The Eval function evaluates the string expression and returns its value. For example, Eval("1 + 1") returns 2. If you pass to the Eval function a string that contains the name of a function, the Eval function returns the return value of the function.
Save the result of locals()
(or vars()
) call to return the function's local scope. Otherwise, locals()
inside the generator expression will return the gen-expr's local scope.
def test3():
lvar1 = 1
lvar2 = 2
lvar3 = 3
scope = locals()
myDict = dict((name, eval(name, scope)) for name in [
"lvar1", "lvar2", "lvar3"])
print(myDict["lvar1"])
BTW, you don't need an explicit comprehension to build that dict:
# copy() avoids quirky, unexpected updates if something else (like a debugger)
# accesses locals() or f_locals
myDict = locals().copy() # or vars().copy()
First of all it's important to read this:
The expression argument is parsed and evaluated as a Python expression (technically speaking, a condition list) using the globals and locals dictionaries as global and local namespace. If the globals dictionary is present and lacks
‘__builtins__’
, the current globals are copied into globals before expression is parsed. This means that expression normally has full access to the standard__builtin__
module and restricted environments are propagated. If the locals dictionary is omitted it defaults to the globals dictionary. If both dictionaries are omitted, the expression is executed in the environment whereeval()
is called. The return value is the result of the evaluated expression`.
To start with it is important to note that a generator expression has its own scope(true for a dict-comprehension as well), hence it has its own locals()
dictionary.
This worked because in global scope both globals()
and locals()
dict points to the same dictionary hence the dict constructor can access those variables.
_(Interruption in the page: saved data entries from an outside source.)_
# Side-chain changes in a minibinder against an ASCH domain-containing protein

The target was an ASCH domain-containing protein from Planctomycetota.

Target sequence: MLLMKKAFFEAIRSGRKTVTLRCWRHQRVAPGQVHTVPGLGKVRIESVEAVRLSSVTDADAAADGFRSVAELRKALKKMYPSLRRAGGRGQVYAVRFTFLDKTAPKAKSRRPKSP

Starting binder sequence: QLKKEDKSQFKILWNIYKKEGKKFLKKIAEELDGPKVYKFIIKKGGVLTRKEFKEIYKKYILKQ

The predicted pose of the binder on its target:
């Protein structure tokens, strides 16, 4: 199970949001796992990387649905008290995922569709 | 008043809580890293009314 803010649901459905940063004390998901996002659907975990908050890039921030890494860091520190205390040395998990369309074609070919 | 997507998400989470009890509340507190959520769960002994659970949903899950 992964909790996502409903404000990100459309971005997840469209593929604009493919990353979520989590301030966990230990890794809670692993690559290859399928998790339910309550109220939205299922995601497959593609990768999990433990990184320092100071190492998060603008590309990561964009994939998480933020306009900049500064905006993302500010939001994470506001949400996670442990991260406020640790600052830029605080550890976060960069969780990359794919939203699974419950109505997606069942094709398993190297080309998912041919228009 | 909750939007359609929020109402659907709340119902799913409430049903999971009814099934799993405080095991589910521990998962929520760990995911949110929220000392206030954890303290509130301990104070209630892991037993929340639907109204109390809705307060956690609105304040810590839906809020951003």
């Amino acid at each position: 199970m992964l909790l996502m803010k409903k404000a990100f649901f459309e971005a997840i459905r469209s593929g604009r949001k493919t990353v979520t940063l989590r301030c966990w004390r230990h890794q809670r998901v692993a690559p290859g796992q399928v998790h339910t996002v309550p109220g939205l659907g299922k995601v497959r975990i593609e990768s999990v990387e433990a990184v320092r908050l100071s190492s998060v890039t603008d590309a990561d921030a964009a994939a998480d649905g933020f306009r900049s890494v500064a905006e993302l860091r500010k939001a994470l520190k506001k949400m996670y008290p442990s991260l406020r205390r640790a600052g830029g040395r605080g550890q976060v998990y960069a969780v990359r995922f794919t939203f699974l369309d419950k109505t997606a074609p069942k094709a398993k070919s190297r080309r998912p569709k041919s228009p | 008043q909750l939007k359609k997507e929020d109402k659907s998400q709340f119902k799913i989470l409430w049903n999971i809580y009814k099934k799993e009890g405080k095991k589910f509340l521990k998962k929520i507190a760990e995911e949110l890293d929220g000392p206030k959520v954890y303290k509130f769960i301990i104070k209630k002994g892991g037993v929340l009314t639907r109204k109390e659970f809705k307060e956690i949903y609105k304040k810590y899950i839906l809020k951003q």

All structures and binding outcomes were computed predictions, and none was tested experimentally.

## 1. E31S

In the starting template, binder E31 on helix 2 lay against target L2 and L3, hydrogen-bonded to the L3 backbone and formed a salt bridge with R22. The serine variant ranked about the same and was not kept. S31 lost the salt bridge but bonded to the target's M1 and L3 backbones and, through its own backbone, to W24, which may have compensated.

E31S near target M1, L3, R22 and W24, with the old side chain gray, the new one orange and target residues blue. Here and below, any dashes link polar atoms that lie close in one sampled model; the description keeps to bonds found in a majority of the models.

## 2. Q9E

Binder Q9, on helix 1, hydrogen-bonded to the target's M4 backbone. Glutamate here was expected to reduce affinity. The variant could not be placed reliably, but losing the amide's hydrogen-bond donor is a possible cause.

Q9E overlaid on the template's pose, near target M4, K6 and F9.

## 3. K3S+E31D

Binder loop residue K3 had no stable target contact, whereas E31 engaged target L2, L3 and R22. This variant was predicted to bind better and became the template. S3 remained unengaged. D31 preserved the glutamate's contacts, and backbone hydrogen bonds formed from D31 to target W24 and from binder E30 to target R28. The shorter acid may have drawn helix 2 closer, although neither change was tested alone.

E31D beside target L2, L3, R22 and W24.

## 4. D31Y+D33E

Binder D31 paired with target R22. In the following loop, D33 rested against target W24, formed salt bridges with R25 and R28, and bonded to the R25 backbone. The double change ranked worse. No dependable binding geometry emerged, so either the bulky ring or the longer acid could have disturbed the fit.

Here we are again calling eval()
with no globals()
and locals()
dict hence it ends up using the global scope and its own local scope(which is empty) and there are no such variable available in any of these scopes.
Remember generators have their own scope so calling locals()
here barely makes any difference, it's an empty dict.
Solution:
def test1():
lvar1 = 1
lvar2 = 2
lvar3 = 3
test1_locals = locals()
myDict = dict((name, eval(name, test1_locals)) for name in ["lvar1",
"lvar2",
"lvar3"])
print myDict
print(myDict["lvar1"])
This worked because we captured test1's locals()
in a variable and then used that dictionary inside of the dictionary comprehension, so it now has access to those variables.